At Hoole, DEBIP volumes have been ascribed by McDaniel to those portions of the Grand Rapids formation where they felt minimum continuous net pay, porosity,
mass bitumen content and other reservoir characteristics allowed for the commercial application of known recovery technologies.

For Saleski and the other carbonate bitumen properties, DEBIP volumes have been restricted to those portions of the reservoirs that have a minimum thickness of
10 meters of substantially clean, continuous predominantly bitumen-saturated carbonate with log porosity of at least 10 percent and bitumen saturation greater than
50 percent, and with competent top and lateral reservoir containment. In addition, DEBIP volumes have generally been limited to areas within one mile of known
data points that penetrate the applicable stratigraphic intervals and possess definitive geophysical log data. However, in certain circumstances DEBIP volumes have
been assigned to areas outside these one mile limits were it was felt that reservoir continuity existed between offsetting data points.
There is no certainty that it will ever be commercially viable to produce any portion of: (i) the DEBIP at Hoole or at Saleski or any of the other carbonate bitumen
properties; or (ii) the DBIP at Eagles Nest. There is also no certainty that any of the UDEBIP at Saleski and the other carbonate bitumen properties, or the UDBIP at
Eagles Nest, will ever be discovered, or if it is discovered that it will ever be commercially viable to produce any portion of it.

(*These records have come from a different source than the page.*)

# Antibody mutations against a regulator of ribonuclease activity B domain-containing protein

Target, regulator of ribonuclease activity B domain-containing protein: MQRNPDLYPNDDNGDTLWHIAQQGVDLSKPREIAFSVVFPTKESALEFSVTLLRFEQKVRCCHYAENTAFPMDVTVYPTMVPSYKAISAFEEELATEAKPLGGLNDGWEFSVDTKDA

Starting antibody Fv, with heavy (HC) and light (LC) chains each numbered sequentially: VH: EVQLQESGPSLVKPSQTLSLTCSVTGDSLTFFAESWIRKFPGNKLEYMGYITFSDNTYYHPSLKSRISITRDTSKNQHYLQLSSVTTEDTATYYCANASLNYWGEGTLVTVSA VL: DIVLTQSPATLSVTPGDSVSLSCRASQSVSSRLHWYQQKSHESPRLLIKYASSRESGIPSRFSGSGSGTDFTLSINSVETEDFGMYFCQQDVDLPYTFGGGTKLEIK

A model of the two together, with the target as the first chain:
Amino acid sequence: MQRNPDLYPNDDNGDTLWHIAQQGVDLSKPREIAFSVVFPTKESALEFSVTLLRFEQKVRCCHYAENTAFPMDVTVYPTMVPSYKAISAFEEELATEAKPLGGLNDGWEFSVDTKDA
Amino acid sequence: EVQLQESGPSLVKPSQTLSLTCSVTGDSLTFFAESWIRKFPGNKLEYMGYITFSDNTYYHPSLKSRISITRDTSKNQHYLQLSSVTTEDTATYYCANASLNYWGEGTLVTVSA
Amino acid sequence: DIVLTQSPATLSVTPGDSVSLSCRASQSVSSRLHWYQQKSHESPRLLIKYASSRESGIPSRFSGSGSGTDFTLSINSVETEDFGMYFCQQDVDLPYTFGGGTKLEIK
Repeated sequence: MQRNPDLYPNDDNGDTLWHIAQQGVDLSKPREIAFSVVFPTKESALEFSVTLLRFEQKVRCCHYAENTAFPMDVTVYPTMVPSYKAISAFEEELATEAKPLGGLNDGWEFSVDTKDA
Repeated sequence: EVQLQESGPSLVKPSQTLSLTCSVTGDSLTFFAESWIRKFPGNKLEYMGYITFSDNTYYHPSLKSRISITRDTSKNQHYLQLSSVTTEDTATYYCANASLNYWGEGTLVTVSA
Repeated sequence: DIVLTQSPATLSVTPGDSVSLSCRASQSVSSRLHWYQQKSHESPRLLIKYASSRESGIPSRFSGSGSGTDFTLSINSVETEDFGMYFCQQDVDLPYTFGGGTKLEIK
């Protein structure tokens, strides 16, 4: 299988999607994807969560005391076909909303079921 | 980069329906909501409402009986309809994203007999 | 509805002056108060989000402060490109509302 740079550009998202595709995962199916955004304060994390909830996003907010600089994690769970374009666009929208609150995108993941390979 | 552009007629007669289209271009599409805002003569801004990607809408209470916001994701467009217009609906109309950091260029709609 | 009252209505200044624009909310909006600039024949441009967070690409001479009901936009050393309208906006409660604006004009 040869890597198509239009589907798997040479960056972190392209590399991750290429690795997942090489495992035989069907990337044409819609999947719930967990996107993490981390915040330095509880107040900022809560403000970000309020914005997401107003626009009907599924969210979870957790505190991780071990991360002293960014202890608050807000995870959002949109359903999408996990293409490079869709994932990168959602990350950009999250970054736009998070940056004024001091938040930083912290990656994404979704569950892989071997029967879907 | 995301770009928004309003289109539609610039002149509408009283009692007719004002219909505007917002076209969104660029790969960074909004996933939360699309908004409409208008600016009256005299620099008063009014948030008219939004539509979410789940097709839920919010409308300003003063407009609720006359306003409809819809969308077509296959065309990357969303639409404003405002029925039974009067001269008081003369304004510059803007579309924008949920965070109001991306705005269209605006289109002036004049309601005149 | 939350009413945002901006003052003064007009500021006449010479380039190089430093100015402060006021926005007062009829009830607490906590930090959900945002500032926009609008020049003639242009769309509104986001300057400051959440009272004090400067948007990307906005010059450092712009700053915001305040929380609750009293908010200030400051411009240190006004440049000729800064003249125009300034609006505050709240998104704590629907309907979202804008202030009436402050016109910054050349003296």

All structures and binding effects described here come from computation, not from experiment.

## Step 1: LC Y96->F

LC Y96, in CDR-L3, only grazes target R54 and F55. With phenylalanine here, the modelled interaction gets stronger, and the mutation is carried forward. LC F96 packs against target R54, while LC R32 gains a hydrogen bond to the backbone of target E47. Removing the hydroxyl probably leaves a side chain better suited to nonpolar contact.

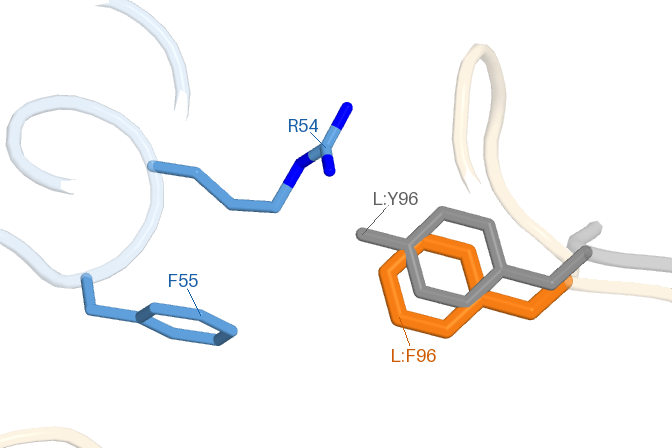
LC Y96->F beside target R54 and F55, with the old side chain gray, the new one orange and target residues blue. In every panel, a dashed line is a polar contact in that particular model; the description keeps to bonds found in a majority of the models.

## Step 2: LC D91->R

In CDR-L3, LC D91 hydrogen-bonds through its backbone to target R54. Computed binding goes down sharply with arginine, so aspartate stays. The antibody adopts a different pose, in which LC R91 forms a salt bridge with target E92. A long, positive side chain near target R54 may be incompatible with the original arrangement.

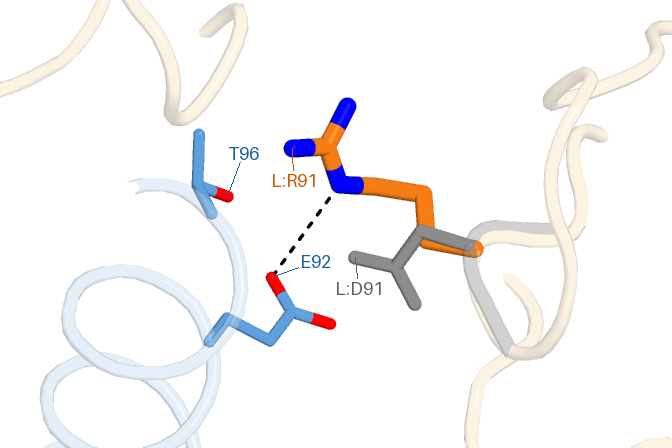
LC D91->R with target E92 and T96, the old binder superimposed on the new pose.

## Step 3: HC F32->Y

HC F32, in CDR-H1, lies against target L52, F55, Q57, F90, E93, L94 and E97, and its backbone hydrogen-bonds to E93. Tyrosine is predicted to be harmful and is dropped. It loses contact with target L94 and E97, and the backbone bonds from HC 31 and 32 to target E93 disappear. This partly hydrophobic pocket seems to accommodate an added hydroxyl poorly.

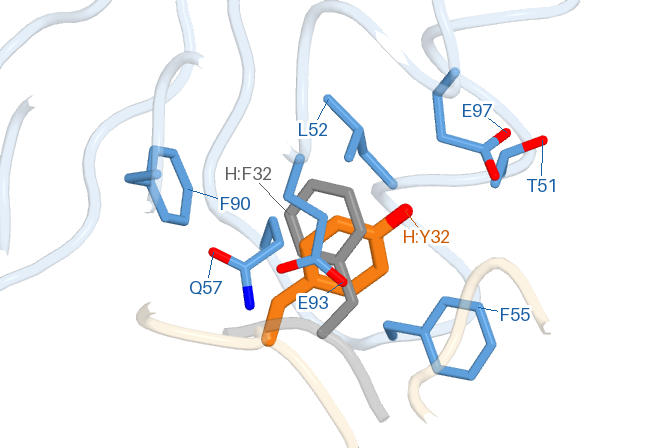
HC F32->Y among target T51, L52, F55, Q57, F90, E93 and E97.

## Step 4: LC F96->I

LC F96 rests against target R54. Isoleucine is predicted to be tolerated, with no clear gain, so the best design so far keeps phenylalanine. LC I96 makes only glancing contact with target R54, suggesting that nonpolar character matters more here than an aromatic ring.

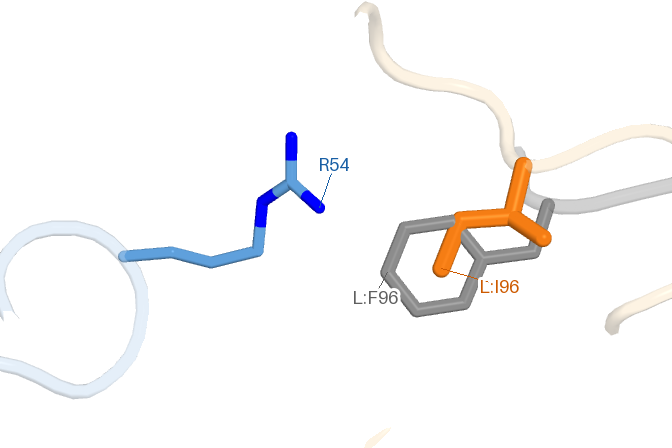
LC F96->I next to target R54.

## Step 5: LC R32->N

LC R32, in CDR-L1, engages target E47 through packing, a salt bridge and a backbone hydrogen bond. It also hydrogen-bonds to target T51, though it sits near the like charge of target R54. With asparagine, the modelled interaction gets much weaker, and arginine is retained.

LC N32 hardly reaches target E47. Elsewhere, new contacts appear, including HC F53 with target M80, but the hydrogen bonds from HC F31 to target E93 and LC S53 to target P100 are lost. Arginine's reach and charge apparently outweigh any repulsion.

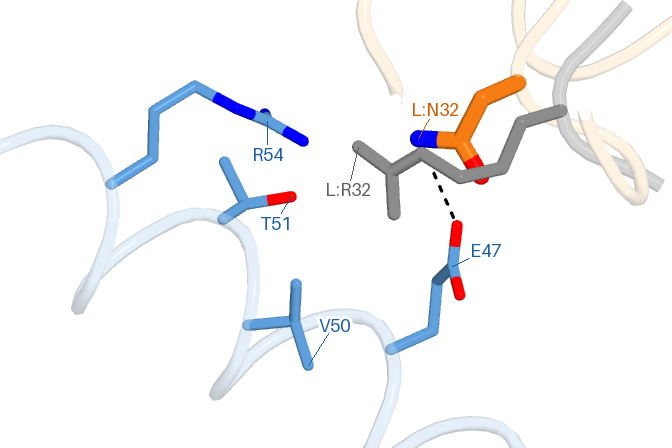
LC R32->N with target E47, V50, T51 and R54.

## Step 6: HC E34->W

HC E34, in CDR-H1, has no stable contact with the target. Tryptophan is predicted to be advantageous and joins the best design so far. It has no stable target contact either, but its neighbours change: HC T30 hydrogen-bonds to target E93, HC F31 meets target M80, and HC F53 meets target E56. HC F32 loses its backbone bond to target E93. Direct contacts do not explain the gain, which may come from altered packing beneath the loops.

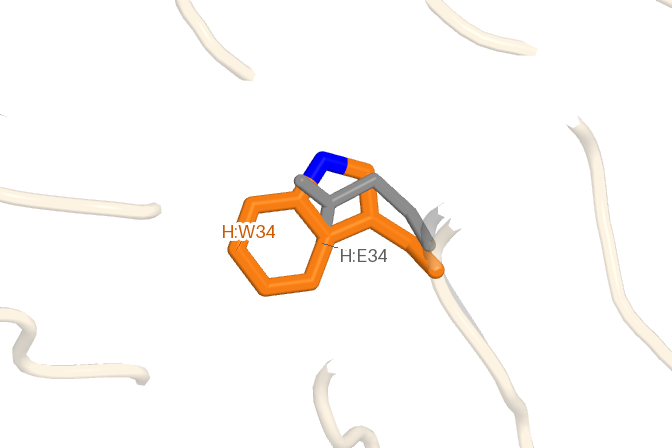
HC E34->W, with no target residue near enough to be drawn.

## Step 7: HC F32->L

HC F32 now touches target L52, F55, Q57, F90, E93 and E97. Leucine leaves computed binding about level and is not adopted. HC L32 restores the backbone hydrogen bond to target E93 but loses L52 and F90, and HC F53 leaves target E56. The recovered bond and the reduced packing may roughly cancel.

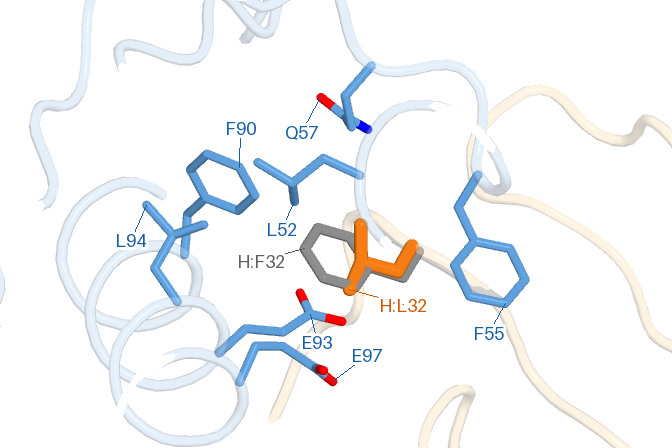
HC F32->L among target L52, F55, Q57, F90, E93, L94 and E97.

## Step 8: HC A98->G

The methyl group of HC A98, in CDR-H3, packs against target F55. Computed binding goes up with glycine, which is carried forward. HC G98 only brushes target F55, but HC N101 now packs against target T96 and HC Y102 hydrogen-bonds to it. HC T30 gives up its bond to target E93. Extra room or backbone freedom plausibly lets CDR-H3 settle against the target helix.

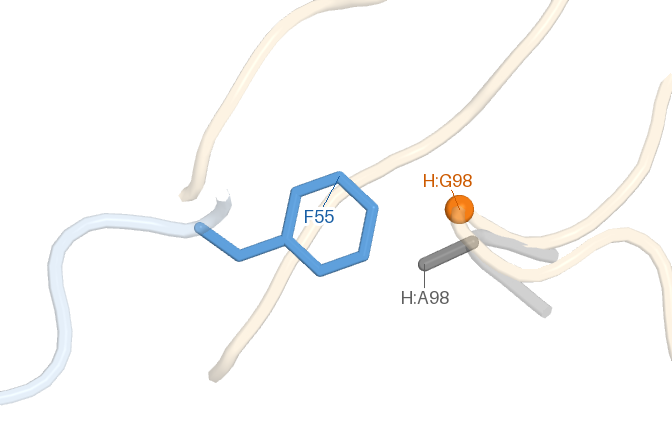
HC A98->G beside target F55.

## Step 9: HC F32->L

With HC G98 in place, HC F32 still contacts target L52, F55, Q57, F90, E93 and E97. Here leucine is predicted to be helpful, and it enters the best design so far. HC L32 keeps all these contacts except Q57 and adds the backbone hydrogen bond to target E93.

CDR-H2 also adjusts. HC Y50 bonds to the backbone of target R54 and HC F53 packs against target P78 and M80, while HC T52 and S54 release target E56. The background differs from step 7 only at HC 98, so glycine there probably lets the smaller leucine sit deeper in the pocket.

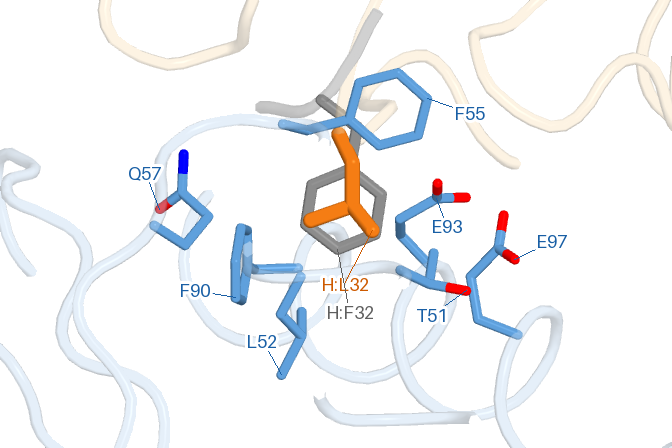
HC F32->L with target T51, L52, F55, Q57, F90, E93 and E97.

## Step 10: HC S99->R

"Best estimate" is considered to be the best estimate of the quantity of contingent resources that will actually be recovered. It is equally likely that the actual
remaining quantities recovered will be greater or less than the best estimate (or stated another way, there is a 50 percent confidence level that the actual quantities
recovered will equal or exceed the best estimate amount).
“Net present value” or “NPV” of Cavalier’s probable undeveloped reserves and economic contingent reserves at Hoole represents McDaniel’s estimates of
Cavalier’s share of future net revenues, before the deduction of income taxes, from these reserves and resources discounted at 10%. In calculating these NPVs
McDaniel considered items such as revenues, royalties, operating costs, abandonment costs and capital expenditures (but excluded financing and general and
administrative costs). Their calculations assume natural gas is used as a fuel for steam generation, and are based on their forecast commodity prices as of January
1, 2014 and forecast costs as of December 31, 2013. Royalties were calculated based on Alberta’s Royalty Framework applicable to oil sands projects. McDaniel’s
estimated NPVs do not represent fair market value.